Public Discourse is an in-depth study of illegal installation art. The primary focus is on the painting of street signs, advertising manipulation, metal welding, postering and guerrilla art, all performed illegally. Public Discourse is about passionate artists who want their work to be seen by a wide range of people rather than be confined to the systemic structures of galleries and museums.

Pretty Boy

Tension between a man and his handsome young rival (a Ken doll) erupts into violence. Their interaction devolves from a series of tussles to a spanking.

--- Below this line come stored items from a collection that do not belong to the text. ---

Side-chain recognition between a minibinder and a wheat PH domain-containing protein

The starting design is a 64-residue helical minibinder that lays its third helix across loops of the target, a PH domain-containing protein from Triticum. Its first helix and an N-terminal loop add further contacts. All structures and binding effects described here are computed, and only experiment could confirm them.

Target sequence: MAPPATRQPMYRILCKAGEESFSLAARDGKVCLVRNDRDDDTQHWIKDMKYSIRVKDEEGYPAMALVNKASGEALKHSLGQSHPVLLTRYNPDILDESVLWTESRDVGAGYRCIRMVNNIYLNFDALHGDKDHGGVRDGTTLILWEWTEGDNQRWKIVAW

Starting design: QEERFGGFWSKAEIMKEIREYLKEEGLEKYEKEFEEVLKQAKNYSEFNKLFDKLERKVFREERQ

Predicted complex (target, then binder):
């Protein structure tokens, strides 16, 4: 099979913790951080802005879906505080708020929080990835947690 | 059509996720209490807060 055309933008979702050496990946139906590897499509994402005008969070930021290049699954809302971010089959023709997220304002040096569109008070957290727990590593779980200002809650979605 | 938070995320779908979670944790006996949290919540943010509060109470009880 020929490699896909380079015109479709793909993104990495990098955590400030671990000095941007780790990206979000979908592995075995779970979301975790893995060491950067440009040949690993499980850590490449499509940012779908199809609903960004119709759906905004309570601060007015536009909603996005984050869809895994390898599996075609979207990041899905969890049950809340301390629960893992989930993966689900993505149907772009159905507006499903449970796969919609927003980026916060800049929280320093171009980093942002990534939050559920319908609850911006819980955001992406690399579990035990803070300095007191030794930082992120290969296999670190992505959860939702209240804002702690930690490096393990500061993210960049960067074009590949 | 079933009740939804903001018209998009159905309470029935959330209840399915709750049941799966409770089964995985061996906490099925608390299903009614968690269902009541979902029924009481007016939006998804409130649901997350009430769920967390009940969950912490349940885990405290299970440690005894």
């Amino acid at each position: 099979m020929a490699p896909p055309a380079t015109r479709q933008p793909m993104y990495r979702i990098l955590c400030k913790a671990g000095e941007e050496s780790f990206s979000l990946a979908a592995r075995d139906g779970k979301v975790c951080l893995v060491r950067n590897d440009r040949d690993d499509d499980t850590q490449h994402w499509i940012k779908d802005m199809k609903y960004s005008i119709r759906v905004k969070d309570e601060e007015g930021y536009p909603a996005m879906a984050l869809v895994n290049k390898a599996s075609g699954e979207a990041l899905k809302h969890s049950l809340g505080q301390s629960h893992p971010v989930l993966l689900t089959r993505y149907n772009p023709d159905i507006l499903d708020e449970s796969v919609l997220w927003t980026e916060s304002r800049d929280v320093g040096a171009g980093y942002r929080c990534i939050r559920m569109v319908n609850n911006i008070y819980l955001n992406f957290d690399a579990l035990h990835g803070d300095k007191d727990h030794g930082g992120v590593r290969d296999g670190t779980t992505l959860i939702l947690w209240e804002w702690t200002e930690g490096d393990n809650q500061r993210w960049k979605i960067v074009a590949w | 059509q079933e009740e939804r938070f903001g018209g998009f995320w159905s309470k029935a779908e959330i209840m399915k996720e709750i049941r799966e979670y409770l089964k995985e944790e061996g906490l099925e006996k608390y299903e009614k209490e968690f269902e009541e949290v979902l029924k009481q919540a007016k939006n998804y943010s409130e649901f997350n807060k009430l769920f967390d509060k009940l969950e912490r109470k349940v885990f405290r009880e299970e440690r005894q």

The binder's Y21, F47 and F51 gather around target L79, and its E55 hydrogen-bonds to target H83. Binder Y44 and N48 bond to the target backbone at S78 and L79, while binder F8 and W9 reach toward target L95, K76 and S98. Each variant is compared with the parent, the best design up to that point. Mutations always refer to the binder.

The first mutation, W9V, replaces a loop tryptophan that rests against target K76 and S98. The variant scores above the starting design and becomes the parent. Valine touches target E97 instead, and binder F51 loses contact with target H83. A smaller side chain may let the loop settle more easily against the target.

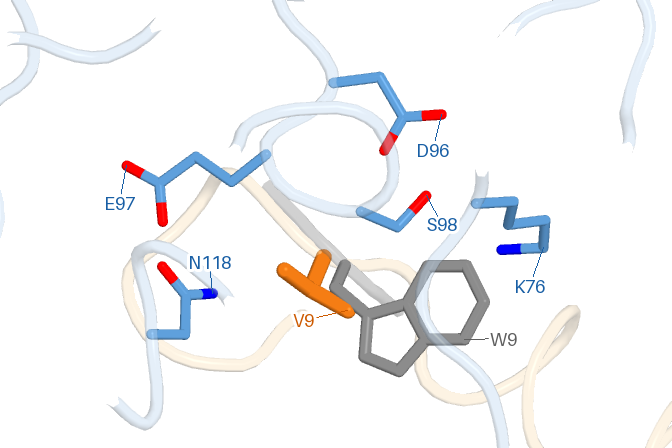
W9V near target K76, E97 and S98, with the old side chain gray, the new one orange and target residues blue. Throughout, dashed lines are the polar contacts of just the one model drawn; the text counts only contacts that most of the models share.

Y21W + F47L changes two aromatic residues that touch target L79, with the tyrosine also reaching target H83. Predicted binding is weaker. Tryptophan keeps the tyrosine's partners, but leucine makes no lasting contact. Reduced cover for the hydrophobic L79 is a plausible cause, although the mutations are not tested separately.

This title is also available on Joe Gibbons Videoworks: Volume 1.

Plot Point

The crowded streets of New York City turn into fictive, cinematographic scenery. Provost is playing with our collective memory, its cinematic codes and narrative languages - questioning the boundaries between a staged, suggested reality and authentic fiction. Although filmed with a hidden camera, Plot Point presents a highly dramatic construction with overly sophisticated images and a subtle but tangible urge in the soundtrack.

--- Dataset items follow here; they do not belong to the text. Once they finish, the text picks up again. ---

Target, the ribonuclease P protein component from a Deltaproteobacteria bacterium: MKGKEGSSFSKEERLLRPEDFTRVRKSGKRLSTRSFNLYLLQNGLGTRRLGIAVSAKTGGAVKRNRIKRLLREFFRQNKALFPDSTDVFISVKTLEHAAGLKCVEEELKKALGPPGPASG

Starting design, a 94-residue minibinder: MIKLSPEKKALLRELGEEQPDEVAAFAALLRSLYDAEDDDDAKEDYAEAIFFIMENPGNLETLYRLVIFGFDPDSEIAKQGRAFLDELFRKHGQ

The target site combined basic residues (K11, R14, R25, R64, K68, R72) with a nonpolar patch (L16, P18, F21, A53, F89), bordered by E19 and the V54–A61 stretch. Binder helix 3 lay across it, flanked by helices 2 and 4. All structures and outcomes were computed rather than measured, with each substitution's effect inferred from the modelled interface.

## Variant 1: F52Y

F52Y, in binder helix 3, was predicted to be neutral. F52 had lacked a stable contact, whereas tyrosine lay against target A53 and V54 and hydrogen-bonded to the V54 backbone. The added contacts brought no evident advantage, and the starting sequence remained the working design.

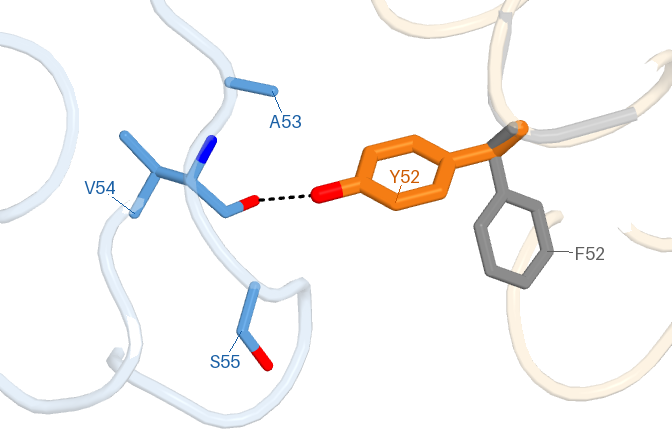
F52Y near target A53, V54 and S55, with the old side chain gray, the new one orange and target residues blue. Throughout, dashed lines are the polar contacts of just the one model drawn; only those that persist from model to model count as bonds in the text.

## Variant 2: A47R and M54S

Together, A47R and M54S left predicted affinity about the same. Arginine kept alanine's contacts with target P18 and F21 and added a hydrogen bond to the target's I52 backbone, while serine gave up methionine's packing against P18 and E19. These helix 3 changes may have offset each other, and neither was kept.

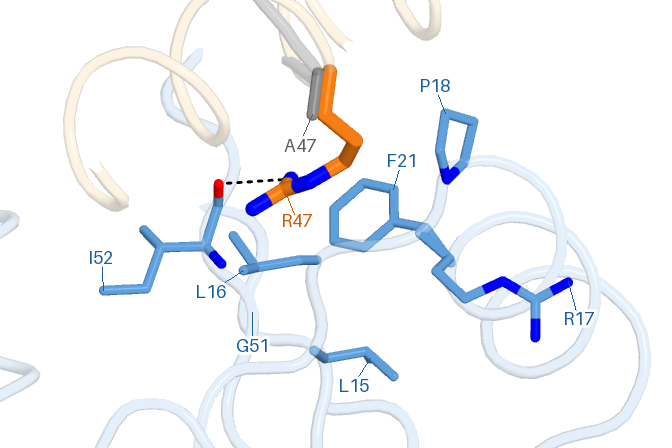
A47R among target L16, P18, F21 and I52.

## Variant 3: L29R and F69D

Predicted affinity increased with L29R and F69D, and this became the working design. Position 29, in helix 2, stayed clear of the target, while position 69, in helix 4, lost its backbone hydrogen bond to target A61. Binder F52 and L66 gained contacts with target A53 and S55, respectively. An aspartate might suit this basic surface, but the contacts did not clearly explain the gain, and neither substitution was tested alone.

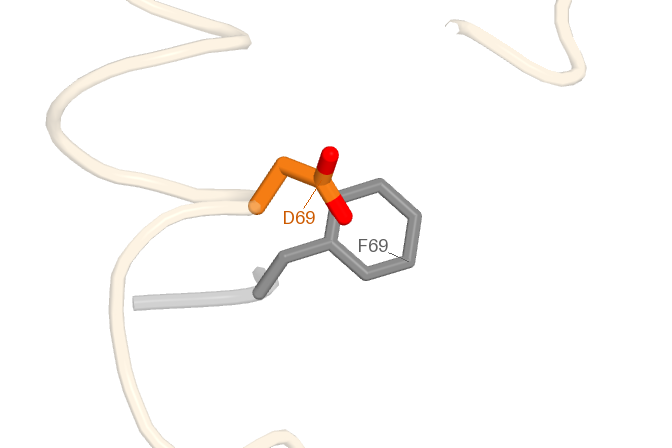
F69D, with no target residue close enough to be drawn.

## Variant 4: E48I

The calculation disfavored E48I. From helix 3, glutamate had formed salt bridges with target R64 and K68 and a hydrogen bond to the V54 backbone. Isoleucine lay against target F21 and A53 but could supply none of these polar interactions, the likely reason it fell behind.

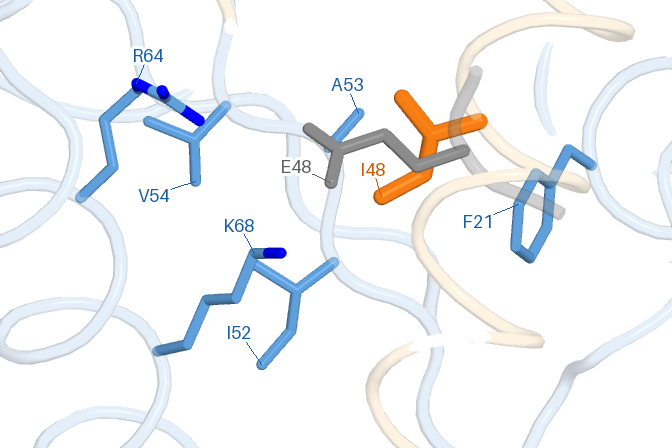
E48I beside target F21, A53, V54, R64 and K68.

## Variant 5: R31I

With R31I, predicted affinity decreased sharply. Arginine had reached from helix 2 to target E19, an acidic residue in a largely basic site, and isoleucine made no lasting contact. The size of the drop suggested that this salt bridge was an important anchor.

untitled part 1: everything and nothing

An intimate dialogue with Soha Bechara, ex-Lebanese National Resistance fighter, in her Paris dorm room. The interview was taped during the last year of the Israeli occupation, one year after her release from captivity in El-Khiam torture and interrogation center (South Lebanon) where she had been detained for 10 years—six in isolation. Revising notions of resistance, survival, and will, the overexposed image of the survivor speaks quietly and directly to the camera—not speaking of the torture, but of separation amd loss; of what is left behind and what remains.

Underground

Each year, more women undergo treatment at hospital emergency surgical services as a result of family violence than rapes, muggings, and car wrecks combined. This startling statistic is the basis for a series of site-specific installations on domestic violence, On The Edge Of Time. Underground, the first installation for the Pittsburgh Three Rivers Art Festival, used three wrecked cars strewn along a 180-foot section of railroad track to reference the history of Abolition and the Underground Railroad, and as metaphors for different aspects of abuse.

Trashing and Gassing in Miami: The 1972 Republican Convention

This tape was shot in August 1972 by the same crew that had convened for pioneer video collective TVTV’s (Top Value Television) project Four More Years. Videotaped at the 1972 Republican Convention, it begins with the cameraman taping from inside the press area, with protestors from the People’s Band outside at the fence. There is footage of girl- and boyscout groups. A group of protestors are shown calling for non-violent blockades of the delegates' entrance. Tear gas is feared, and there are interviews with tear-gassed people and medics.

Torn Between Colors

Using Paper Tiger's unique style of direct address and deconstruction, teenagers from the Bronx ask questions and try to understand the persistence of racial violence in the 1990s. Black and Latino students give a sharp and insightful comparative analysis of the newspaper coverage of two events that were especially traumatic for their community: the January 1990 murder of Yusuf Hawkins by a mob of 30 whites in Bensonhurst, and the Central Park "gang rape" of a white woman by a group of black youth.

super-max

I drove around the U.S. filming these super maximum-security prison buildings the spring and summer after the World Trade Center bombing. I knew that counties within various states had been frantically outbidding each other to get these high-tech gulags to replace the farming and manufacturing jobs that have been lost over the last 25 years. The timing seemed right to remind everyone what we have been doing with our public funding and to draw parallels with the neo-liberal economic policies espoused with variations by the Reagan, Clinton and both Bush administrations.